[Records from a dataset]
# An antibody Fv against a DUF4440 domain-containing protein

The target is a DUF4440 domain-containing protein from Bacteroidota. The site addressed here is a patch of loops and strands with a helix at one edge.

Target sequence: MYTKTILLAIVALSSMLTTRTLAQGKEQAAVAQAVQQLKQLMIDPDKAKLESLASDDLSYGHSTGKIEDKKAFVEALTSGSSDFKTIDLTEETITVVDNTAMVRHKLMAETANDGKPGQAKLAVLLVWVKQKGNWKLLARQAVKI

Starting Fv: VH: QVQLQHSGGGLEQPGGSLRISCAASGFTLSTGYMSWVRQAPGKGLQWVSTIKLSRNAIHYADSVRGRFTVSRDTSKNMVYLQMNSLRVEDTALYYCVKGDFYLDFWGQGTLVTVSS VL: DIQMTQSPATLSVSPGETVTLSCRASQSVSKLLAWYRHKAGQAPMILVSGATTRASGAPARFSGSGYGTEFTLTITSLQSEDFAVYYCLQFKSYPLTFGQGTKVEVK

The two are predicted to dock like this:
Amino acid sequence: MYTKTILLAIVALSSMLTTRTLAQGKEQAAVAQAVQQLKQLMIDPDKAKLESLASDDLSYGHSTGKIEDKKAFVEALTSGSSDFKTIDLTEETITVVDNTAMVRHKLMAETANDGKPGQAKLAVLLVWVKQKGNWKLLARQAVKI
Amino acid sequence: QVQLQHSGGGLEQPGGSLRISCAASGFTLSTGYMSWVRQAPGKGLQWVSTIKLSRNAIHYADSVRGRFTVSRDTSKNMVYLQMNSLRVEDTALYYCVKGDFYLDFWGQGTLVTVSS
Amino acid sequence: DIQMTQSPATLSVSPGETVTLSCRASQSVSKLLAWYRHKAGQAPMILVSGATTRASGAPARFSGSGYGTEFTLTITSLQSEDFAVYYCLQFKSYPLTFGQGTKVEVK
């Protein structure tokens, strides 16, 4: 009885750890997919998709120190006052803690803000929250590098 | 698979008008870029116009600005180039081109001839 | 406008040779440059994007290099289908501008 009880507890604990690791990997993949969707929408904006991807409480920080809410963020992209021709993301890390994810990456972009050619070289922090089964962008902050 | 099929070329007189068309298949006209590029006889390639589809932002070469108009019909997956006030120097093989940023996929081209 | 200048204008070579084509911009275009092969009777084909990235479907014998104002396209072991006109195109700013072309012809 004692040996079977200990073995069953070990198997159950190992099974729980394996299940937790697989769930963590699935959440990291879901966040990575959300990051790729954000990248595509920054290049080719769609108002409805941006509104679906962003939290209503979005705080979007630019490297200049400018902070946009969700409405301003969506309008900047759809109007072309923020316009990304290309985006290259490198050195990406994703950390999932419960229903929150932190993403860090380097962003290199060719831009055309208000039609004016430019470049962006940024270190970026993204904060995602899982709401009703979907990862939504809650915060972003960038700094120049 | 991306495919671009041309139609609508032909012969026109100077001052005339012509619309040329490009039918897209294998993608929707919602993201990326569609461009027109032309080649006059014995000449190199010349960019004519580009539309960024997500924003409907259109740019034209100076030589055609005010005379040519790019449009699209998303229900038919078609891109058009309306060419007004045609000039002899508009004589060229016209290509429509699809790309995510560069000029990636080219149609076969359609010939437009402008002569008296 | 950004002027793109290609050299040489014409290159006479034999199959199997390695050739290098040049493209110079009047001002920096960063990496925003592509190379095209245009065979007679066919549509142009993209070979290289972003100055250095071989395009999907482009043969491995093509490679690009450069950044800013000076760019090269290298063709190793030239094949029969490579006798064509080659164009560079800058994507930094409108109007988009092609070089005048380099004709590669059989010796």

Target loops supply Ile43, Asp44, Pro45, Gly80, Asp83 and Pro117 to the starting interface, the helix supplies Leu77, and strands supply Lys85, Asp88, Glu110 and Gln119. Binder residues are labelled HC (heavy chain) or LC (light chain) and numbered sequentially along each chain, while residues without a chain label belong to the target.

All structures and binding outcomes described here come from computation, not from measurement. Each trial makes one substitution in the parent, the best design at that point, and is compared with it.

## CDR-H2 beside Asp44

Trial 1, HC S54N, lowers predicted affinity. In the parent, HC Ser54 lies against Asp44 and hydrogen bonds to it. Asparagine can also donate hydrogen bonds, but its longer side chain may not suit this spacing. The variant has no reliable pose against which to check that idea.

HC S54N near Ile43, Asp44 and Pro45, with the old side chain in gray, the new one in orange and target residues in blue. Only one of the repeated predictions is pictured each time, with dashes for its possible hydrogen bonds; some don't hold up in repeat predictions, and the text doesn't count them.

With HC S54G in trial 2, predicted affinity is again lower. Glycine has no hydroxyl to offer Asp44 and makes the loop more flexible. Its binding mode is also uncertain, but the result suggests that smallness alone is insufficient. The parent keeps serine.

> **Problem**:
Transcribe all of the data above, character for character.

> **Answer space**:
# An antibody Fv against a DUF4440 domain-containing protein

The target is a DUF4440 domain-containing protein from Bacteroidota. The site addressed here is a patch of loops and strands with a helix at one edge.

Target sequence: MYTKTILLAIVALSSMLTTRTLAQGKEQAAVAQAVQQLKQLMIDPDKAKLESLASDDLSYGHSTGKIEDKKAFVEALTSGSSDFKTIDLTEETITVVDNTAMVRHKLMAETANDGKPGQAKLAVLLVWVKQKGNWKLLARQAVKI

Starting Fv: VH: QVQLQHSGGGLEQPGGSLRISCAASGFTLSTGYMSWVRQAPGKGLQWVSTIKLSRNAIHYADSVRGRFTVSRDTSKNMVYLQMNSLRVEDTALYYCVKGDFYLDFWGQGTLVTVSS VL: DIQMTQSPATLSVSPGETVTLSCRASQSVSKLLAWYRHKAGQAPMILVSGATTRASGAPARFSGSGYGTEFTLTITSLQSEDFAVYYCLQFKSYPLTFGQGTKVEVK

The two are predicted to dock like this:
Amino acid sequence: MYTKTILLAIVALSSMLTTRTLAQGKEQAAVAQAVQQLKQLMIDPDKAKLESLASDDLSYGHSTGKIEDKKAFVEALTSGSSDFKTIDLTEETITVVDNTAMVRHKLMAETANDGKPGQAKLAVLLVWVKQKGNWKLLARQAVKI
Amino acid sequence: QVQLQHSGGGLEQPGGSLRISCAASGFTLSTGYMSWVRQAPGKGLQWVSTIKLSRNAIHYADSVRGRFTVSRDTSKNMVYLQMNSLRVEDTALYYCVKGDFYLDFWGQGTLVTVSS
Amino acid sequence: DIQMTQSPATLSVSPGETVTLSCRASQSVSKLLAWYRHKAGQAPMILVSGATTRASGAPARFSGSGYGTEFTLTITSLQSEDFAVYYCLQFKSYPLTFGQGTKVEVK
């Protein structure tokens, strides 16, 4: 009885750890997919998709120190006052803690803000929250590098 | 698979008008870029116009600005180039081109001839 | 406008040779440059994007290099289908501008 009880507890604990690791990997993949969707929408904006991807409480920080809410963020992209021709993301890390994810990456972009050619070289922090089964962008902050 | 099929070329007189068309298949006209590029006889390639589809932002070469108009019909997956006030120097093989940023996929081209 | 200048204008070579084509911009275009092969009777084909990235479907014998104002396209072991006109195109700013072309012809 004692040996079977200990073995069953070990198997159950190992099974729980394996299940937790697989769930963590699935959440990291879901966040990575959300990051790729954000990248595509920054290049080719769609108002409805941006509104679906962003939290209503979005705080979007630019490297200049400018902070946009969700409405301003969506309008900047759809109007072309923020316009990304290309985006290259490198050195990406994703950390999932419960229903929150932190993403860090380097962003290199060719831009055309208000039609004016430019470049962006940024270190970026993204904060995602899982709401009703979907990862939504809650915060972003960038700094120049 | 991306495919671009041309139609609508032909012969026109100077001052005339012509619309040329490009039918897209294998993608929707919602993201990326569609461009027109032309080649006059014995000449190199010349960019004519580009539309960024997500924003409907259109740019034209100076030589055609005010005379040519790019449009699209998303229900038919078609891109058009309306060419007004045609000039002899508009004589060229016209290509429509699809790309995510560069000029990636080219149609076969359609010939437009402008002569008296 | 950004002027793109290609050299040489014409290159006479034999199959199997390695050739290098040049493209110079009047001002920096960063990496925003592509190379095209245009065979007679066919549509142009993209070979290289972003100055250095071989395009999907482009043969491995093509490679690009450069950044800013000076760019090269290298063709190793030239094949029969490579006798064509080659164009560079800058994507930094409108109007988009092609070089005048380099004709590669059989010796």

Target loops supply Ile43, Asp44, Pro45, Gly80, Asp83 and Pro117 to the starting interface, the helix supplies Leu77, and strands supply Lys85, Asp88, Glu110 and Gln119. Binder residues are labelled HC (heavy chain) or LC (light chain) and numbered sequentially along each chain, while residues without a chain label belong to the target.

All structures and binding outcomes described here come from computation, not from measurement. Each trial makes one substitution in the parent, the best design at that point, and is compared with it.

## CDR-H2 beside Asp44

Trial 1, HC S54N, lowers predicted affinity. In the parent, HC Ser54 lies against Asp44 and hydrogen bonds to it. Asparagine can also donate hydrogen bonds, but its longer side chain may not suit this spacing. The variant has no reliable pose against which to check that idea.

HC S54N near Ile43, Asp44 and Pro45, with the old side chain in gray, the new one in orange and target residues in blue. Only one of the repeated predictions is pictured each time, with dashes for its possible hydrogen bonds; some don't hold up in repeat predictions, and the text doesn't count them.

With HC S54G in trial 2, predicted affinity is again lower. Glycine has no hydroxyl to offer Asp44 and makes the loop more flexible. Its binding mode is also uncertain, but the result suggests that smallness alone is insufficient. The parent keeps serine.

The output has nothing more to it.